This story was written by Keith Dawson for UBM DeusM’s community Web site Business Agility, sponsored by IBM. It is archived here for informational purposes only because the Business Agility site is no more. This material is Copyright 2012 by UBM DeusM.

Mobility and the Risks of BYOD

Evidence has been growing that every company needs a BYOD policy; here is some more of that.

A new survey of mobile consumers and IT leaders worldwide points up some of the concerns lurking in the BYOD trend.

According to the "Trusted Mobility Index" (PDF), a survey conducted by Juniper Networks among more than 4,000 mobile consumers and IT staff in the US, UK, Germany, China, and Japan, use of mobile devices is beyond widespread. Respondents in the survey own an average of three Internet-connected mobile devices -- smartphones, tablets, e-book readers, and portable video-game systems. Eighteen percent of them own five or more.

Of those who identified as business users, a striking 89 percent use their mobile devices to access critical work information. Among the IT leaders responding to the survey, 33 percent feel pressure from senior management to support a BYOD policy, 23 percent feel that pressure from the rank-and-file, and 43 percent say that both groups are agitating for BYOD.

Regardless of whether their company has a BYOD policy or not, 41 percent of those surveyed say they use their personal devices for work purposes without the company's permission.

The security threats alone from this widespread circumvention are obvious, and IT is aware of them (even if they may be in the dark about the extent of rank-and-file rule-breaking). Of the IT leaders surveyed, 41 percent are concerned about security breaches resulting from lost or stolen devices. Almost as many worry about the difficulty of managing many different types of devices, operating systems, and protocols. Concerns about employees introducing malware into the corporation trouble 32 percent of the IT respondents.

The worries about security are warranted. Worldwide, 30 percent of IT leaders report that their company has already experienced a security threat as a result of personal mobile devices accessing corporate data. In China, that figure is 69 percent.

To me the scariest figure in the survey was the 72 percent of people worldwide who use their mobile devices on open wireless networks -- or who don't know the difference between an open and a secured wireless network. Mash that figure together with the 76 percent who report using mobile devices to access sensitive data, such as online banking or personal medical information, and you've got trouble even before considering the risks to corporate data.

People don't know yet whether they can trust the security of their mobile devices; most (63 percent) have not made up their minds on the question. Just 15 percent have a great deal of confidence in their devices' security, while 18 percent have little or no confidence. And among those who are confident, that confidence may be misplaced: 63 percent trust their service providers to protect their data. The Verizons and AT&Ts of the world do not believe that is their job.

Though the Juniper survey didn't cover it, CIO.com explored the subject of legal risks arising from BYOD policies, both for the corporation and for workers.
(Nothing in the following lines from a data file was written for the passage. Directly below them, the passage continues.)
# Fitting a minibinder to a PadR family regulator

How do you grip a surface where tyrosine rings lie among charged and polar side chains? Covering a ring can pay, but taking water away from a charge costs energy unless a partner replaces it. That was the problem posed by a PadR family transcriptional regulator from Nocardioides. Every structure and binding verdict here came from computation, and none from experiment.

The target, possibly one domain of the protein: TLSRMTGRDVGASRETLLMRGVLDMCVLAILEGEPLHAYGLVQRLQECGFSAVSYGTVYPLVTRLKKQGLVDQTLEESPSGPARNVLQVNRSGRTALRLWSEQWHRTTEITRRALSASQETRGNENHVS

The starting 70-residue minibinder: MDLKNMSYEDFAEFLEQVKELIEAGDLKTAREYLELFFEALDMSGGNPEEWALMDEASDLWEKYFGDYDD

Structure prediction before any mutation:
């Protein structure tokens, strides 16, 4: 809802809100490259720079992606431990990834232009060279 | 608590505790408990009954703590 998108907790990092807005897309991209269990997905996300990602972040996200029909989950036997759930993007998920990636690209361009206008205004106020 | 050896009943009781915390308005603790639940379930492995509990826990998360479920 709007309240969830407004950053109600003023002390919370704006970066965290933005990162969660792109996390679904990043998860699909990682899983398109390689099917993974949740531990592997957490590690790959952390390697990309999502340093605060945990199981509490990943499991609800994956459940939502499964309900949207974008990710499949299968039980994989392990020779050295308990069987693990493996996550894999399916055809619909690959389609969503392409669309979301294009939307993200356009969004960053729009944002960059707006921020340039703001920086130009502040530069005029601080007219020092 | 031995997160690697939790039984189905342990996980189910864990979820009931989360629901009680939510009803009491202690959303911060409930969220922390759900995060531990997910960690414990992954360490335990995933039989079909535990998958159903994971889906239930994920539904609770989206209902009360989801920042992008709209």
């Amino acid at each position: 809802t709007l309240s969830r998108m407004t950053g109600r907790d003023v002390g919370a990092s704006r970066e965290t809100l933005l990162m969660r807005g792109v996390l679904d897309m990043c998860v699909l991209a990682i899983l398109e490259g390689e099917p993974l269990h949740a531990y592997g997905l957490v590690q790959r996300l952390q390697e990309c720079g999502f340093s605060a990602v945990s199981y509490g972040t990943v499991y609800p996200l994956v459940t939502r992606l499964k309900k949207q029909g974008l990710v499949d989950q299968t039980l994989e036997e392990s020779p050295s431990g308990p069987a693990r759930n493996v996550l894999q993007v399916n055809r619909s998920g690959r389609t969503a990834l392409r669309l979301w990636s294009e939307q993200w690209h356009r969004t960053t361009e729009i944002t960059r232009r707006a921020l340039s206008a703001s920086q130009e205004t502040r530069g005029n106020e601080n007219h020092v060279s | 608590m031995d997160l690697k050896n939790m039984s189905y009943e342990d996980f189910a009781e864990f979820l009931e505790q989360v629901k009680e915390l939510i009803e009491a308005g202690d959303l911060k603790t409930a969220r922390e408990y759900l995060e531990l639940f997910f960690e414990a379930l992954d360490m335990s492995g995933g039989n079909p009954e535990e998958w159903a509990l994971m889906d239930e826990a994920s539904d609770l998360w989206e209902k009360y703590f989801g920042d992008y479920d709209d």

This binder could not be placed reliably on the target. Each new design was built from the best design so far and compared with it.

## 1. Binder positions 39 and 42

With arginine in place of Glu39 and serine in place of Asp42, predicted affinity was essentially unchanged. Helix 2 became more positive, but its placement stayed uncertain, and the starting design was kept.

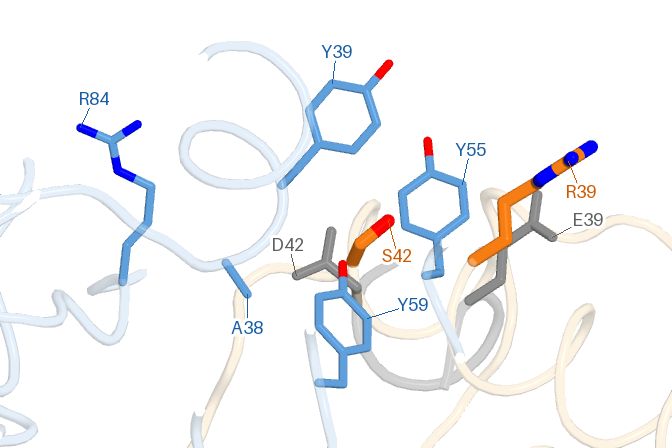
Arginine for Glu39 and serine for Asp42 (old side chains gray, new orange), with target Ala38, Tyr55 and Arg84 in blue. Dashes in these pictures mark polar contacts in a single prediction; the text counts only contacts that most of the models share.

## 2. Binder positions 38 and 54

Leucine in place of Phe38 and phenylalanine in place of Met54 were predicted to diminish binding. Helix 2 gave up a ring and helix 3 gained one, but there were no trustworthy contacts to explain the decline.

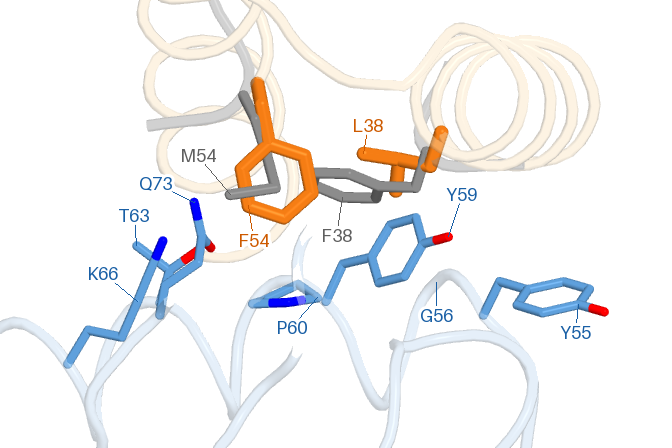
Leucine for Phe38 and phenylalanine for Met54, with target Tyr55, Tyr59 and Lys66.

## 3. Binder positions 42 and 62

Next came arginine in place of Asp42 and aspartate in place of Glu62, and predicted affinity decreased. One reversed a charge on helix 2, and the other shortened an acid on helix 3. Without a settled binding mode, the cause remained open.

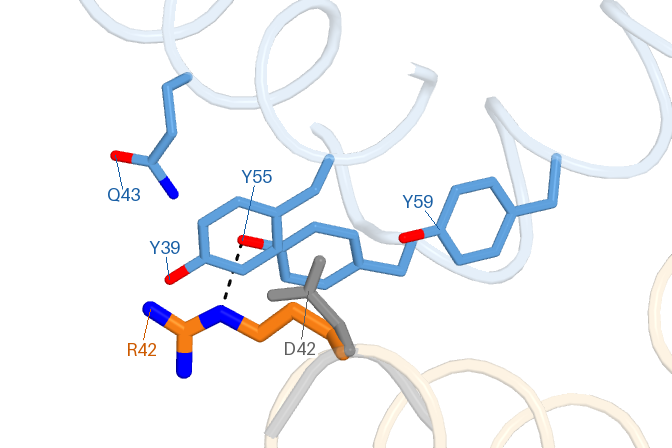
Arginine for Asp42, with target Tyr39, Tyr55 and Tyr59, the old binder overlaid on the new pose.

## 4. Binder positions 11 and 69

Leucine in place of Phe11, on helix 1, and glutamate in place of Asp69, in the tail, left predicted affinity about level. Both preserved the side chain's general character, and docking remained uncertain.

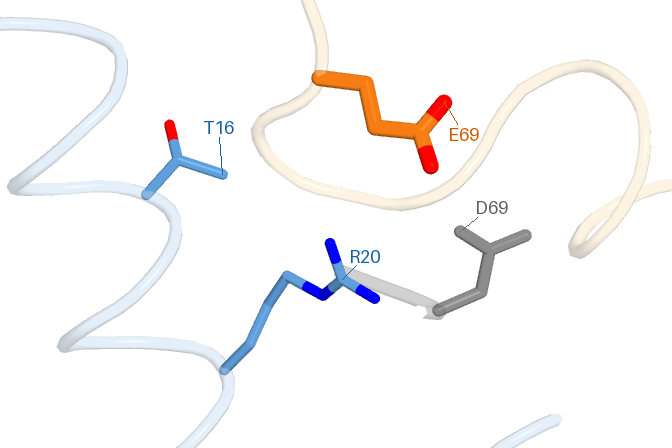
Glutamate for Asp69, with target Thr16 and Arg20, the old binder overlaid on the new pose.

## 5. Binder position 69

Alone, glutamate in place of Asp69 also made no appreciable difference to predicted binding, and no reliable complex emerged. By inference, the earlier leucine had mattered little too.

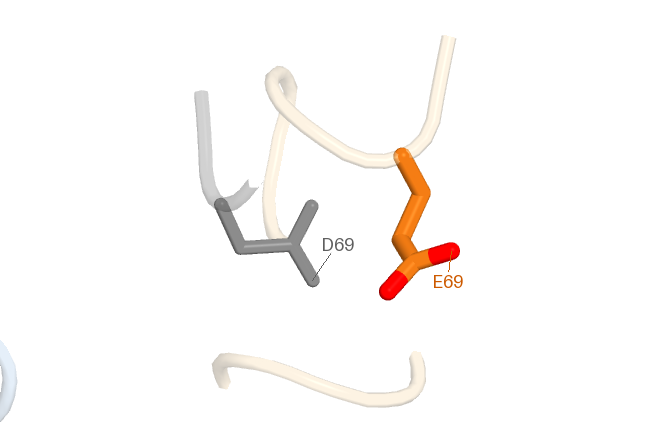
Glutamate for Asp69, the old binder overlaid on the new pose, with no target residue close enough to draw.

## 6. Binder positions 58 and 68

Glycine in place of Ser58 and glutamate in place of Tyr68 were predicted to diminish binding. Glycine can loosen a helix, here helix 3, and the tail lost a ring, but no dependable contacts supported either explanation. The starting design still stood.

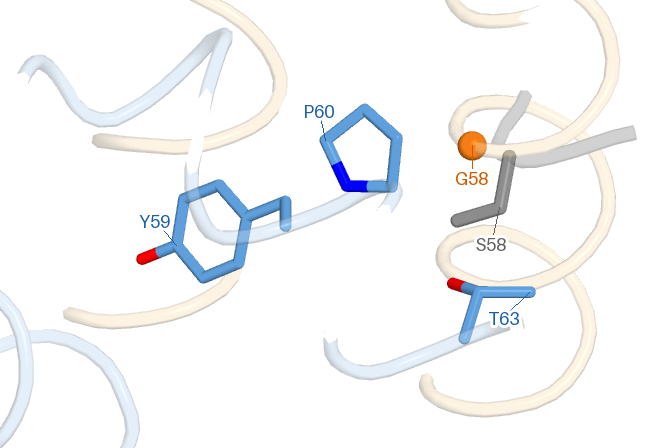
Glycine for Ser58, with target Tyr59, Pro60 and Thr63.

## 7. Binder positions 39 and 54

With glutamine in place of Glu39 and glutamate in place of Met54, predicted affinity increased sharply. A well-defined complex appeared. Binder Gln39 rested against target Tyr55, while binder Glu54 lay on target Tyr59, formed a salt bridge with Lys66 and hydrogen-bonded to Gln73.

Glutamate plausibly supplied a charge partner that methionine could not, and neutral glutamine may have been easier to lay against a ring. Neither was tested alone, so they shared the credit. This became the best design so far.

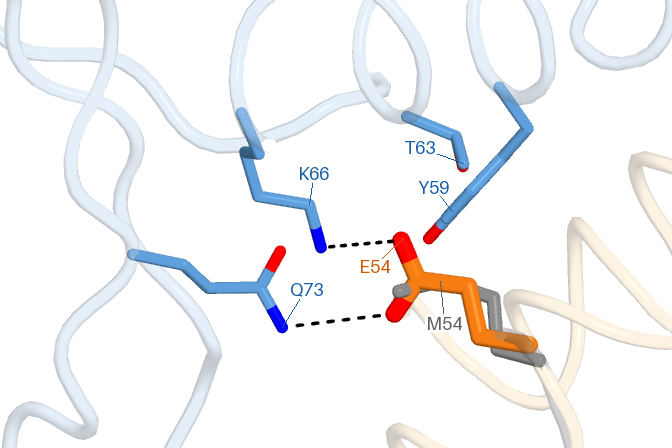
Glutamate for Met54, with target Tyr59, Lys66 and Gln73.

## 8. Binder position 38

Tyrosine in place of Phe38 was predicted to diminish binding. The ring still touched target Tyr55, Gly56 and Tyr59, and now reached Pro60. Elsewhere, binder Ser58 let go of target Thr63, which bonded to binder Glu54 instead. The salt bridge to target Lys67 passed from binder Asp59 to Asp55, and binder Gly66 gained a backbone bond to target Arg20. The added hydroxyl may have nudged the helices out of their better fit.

The upshot is that BYOD policies need to spell out rights and responsibilities for both sides. Employees need to know what fraction of privacy they are giving up for the privilege of mixing business and personal on a single device. The corporation needs to know what it can and cannot do, for instance, with data it discovers while searching an employee device for security purposes.

The upshot of all of this is clear enough. You need a BYOD policy, and you need one that is carefully thought-out and crafted, with an eye for the legal corner cases.